III.       DISCUSSION RE MOTION TO STRIKE

 

            Defendant seeks an order to strike punitive damages allegations from the Fifth Cause of Action based on two grounds: (1) Plaintiff does not state a CLRA claim, and (2) Plaintiff did not sufficiently plead malice, oppression, or fraud to support a punitive damages award.[2]  The court agrees punitive damages should be stricken, but on different grounds.

 

“In an action for the breach of an obligation not arising from contract, where it is proven by clear and convincing evidence that the defendant has been guilty of oppression, fraud, or malice, the plaintiff, in addition to the actual damages, may recover damages for the sake of example and by way of punishing the defendant.”¿ (Civ. Code, § 3294, subd. (a).)¿ When the defendant is a corporation, an award of punitive damages against it must be based on the malice of its employees; however, the law does not impute every employee’s malice to the corporation.  Instead the oppression or malice must be perpetrated, authorized, or knowingly ratified by an officer, director, or managing agent of the corporation.”¿ (Civ. Code, § 3294, subd. (b); Tilkey v. Allstate Ins. Co. (2020) 56 Cal.App.5th 521, 554 (corporation ratifies managing agent’s decision when it knows about and accepts that decision); see also Wilson v. Southern California Edison Co. (2015) 234 Cal.App.4th 123, 164-165 (assuming employees were managing agents, conduct they ratified “was far from despicable”).)

 

Here, Defendant is a corporation.  However, the FAC does not allege that the oppression, fraud, or malice was “perpetrated, authorized, or knowingly ratified by an officer, director, or managing agent of the corporation.”¿  (Wilson, supra, 234 Cal.App.4th at p. 164, citing Civ. Code, § 3294, subd. (b).)¿¿¿ 

 

Accordingly, the motion to strike punitive damages is GRANTED.  Leave to amend is DENIED without prejudice.

 

IV.        CONCLUSION

           

The Demurrer to the FAC is Overruled.

 

The Motion to Strike is Granted.  Leave to amend is Denied without prejudice.  Plaintiff may seek leave to amend if she uncovers additional facts during discovery which support a claim for punitive damages.

 

Defendant is ordered to file and serve its Answer to the FAC within 10 days of this order.

 

Plaintiff to give notice. 

 

 

Dated:   February 5, 2025                                        

 

   

 

  Kerry Bensinger  

  Judge of the Superior Court 

 

           



[1] Defendant also argues that the CLRA claim is barred by the economic loss rule.  However, Defendant did not identify the economic loss rule as a basis for demurrer in its notice of demurrer.  “A demurrer shall distinctly specify the grounds upon which any of the objections to the complaint, cross-complaint, or answer are taken.

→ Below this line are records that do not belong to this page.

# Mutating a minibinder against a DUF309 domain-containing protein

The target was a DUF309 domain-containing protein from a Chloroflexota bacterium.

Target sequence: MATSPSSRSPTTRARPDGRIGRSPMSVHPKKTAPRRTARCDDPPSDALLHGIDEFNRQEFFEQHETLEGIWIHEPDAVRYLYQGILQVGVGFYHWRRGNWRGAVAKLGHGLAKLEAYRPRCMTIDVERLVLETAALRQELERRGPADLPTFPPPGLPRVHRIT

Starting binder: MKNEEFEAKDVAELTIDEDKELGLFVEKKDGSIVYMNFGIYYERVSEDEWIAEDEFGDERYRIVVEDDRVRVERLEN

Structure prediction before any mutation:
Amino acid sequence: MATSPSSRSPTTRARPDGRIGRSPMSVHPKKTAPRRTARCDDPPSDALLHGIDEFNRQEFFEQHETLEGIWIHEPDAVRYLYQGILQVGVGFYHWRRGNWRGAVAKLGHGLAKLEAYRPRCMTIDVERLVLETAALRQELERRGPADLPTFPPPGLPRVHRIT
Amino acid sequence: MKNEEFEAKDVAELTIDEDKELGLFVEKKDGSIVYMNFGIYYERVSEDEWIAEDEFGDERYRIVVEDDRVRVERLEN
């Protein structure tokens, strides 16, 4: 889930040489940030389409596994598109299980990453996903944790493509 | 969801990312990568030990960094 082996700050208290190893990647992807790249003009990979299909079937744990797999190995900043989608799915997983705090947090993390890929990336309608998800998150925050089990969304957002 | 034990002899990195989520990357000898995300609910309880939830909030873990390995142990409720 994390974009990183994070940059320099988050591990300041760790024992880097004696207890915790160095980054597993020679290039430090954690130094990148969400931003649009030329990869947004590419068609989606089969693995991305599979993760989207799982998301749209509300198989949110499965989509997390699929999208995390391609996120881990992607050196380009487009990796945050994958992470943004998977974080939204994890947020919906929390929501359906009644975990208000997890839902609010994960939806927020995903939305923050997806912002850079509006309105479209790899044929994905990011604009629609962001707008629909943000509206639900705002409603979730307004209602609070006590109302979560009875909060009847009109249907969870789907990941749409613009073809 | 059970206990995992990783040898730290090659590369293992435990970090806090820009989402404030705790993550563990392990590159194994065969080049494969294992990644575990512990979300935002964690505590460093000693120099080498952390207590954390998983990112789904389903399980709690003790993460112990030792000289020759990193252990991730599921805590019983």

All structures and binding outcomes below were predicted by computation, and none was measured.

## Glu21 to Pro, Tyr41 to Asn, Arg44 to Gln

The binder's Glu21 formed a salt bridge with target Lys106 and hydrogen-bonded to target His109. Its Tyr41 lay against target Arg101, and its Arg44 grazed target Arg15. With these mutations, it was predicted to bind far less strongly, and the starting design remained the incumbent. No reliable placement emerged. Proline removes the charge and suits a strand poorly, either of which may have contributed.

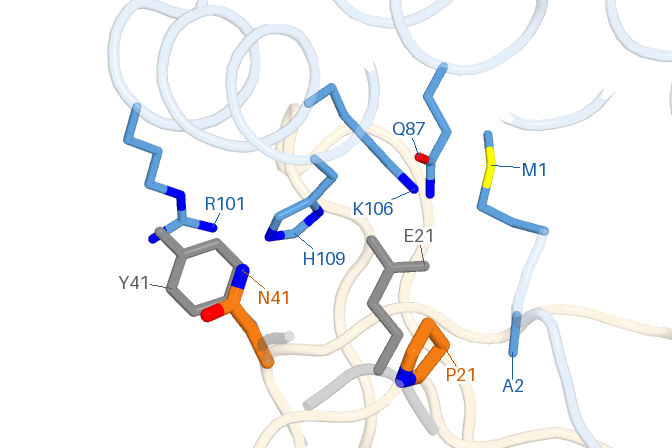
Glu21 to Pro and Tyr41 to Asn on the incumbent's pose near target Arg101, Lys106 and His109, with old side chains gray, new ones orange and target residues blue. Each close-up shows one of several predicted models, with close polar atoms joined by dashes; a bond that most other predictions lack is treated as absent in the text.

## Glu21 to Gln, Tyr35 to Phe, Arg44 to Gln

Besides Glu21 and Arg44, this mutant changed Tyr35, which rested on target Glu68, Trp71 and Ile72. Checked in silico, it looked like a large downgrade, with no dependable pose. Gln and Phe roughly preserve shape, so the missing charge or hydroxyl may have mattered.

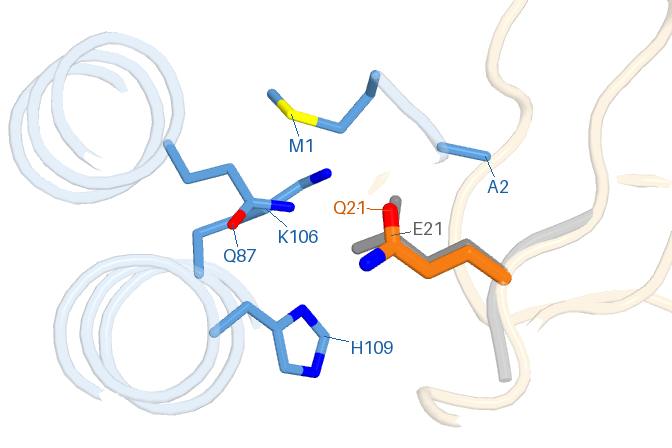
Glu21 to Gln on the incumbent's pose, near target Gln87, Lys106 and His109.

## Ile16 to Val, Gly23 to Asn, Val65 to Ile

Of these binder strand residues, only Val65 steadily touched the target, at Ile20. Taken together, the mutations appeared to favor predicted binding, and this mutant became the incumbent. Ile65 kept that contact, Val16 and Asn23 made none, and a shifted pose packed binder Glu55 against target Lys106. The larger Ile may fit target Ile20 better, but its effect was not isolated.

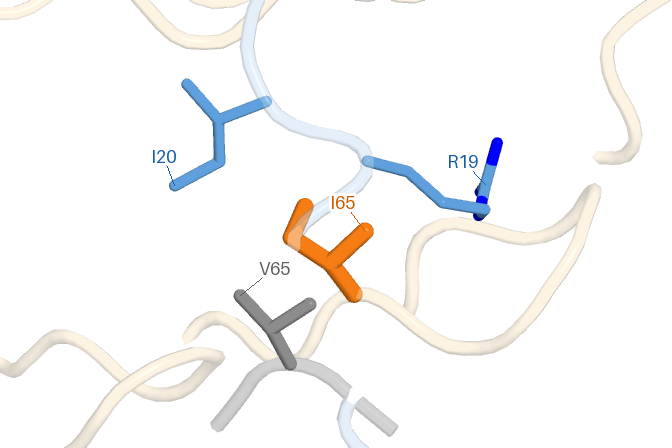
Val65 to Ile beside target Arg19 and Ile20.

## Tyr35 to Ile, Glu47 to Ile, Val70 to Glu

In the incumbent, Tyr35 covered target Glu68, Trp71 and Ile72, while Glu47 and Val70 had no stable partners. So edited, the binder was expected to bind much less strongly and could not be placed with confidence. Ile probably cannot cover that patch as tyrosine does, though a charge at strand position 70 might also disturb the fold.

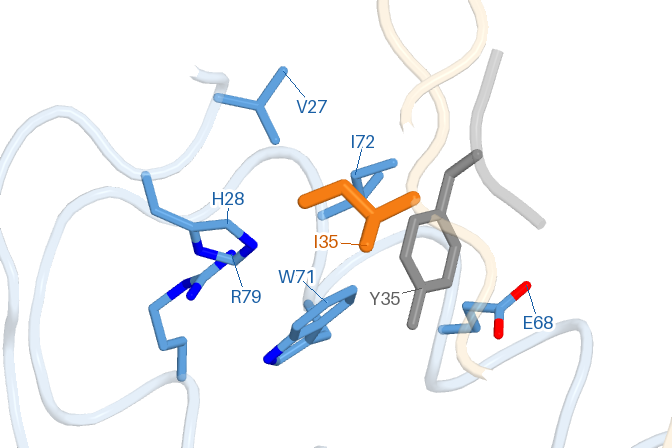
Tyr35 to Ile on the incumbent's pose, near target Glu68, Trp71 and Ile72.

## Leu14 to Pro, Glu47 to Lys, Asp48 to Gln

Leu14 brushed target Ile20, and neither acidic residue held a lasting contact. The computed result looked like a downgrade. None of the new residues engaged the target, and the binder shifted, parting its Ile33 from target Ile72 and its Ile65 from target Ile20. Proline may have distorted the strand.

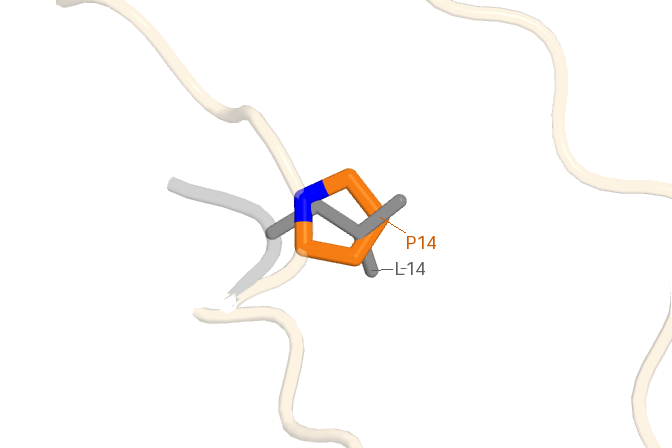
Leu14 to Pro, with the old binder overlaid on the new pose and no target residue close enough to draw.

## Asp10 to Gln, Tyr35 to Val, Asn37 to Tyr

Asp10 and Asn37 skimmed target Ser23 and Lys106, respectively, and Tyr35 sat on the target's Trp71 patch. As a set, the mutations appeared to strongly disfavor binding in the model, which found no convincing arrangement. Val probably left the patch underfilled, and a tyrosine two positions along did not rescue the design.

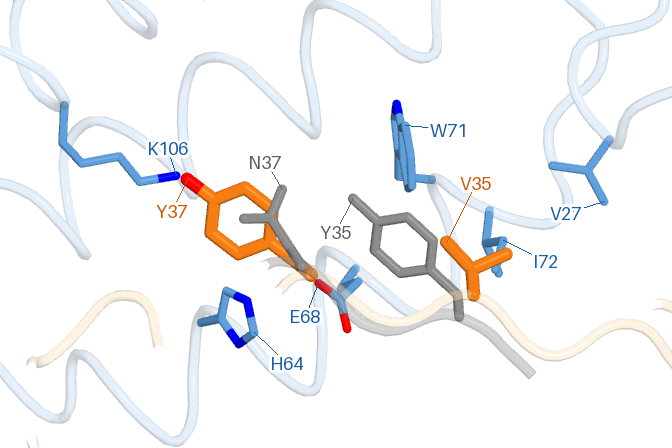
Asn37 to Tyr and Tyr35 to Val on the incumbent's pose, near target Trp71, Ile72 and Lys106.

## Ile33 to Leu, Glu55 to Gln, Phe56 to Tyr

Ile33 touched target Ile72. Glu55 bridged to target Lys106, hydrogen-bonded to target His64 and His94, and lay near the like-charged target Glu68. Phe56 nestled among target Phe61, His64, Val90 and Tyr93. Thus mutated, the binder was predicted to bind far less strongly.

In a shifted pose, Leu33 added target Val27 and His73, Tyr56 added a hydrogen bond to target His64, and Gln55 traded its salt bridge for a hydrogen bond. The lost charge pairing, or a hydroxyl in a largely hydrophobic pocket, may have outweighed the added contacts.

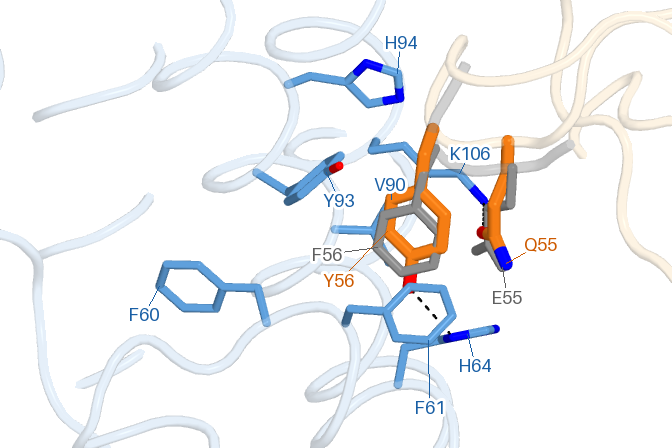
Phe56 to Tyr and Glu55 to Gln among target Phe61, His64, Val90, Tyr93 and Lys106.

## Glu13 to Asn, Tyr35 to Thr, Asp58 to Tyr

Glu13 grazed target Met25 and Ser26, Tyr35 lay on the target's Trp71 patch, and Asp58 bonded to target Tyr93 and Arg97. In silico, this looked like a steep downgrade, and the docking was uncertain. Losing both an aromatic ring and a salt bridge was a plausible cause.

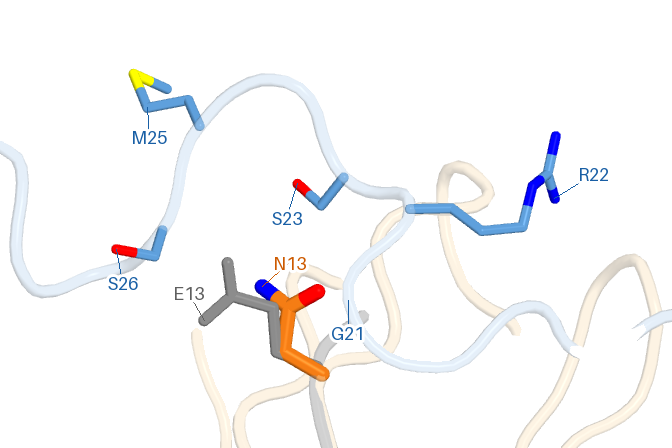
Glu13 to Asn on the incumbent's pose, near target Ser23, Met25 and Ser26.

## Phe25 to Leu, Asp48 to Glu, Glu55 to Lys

Unless it does so, it may be disregarded.”  (Code Civ. Proc., § 430.60.)  The court exercises its discretion to disregard this argument.

 

[2] Defendant also argues that punitive damages are not available because Plaintiff’s CLRA claim arises from a contract.  Not so.  The CLRA statute expressly authorizes recovery of punitive damages. (See Civ. Code, § 1780, subd. (a).)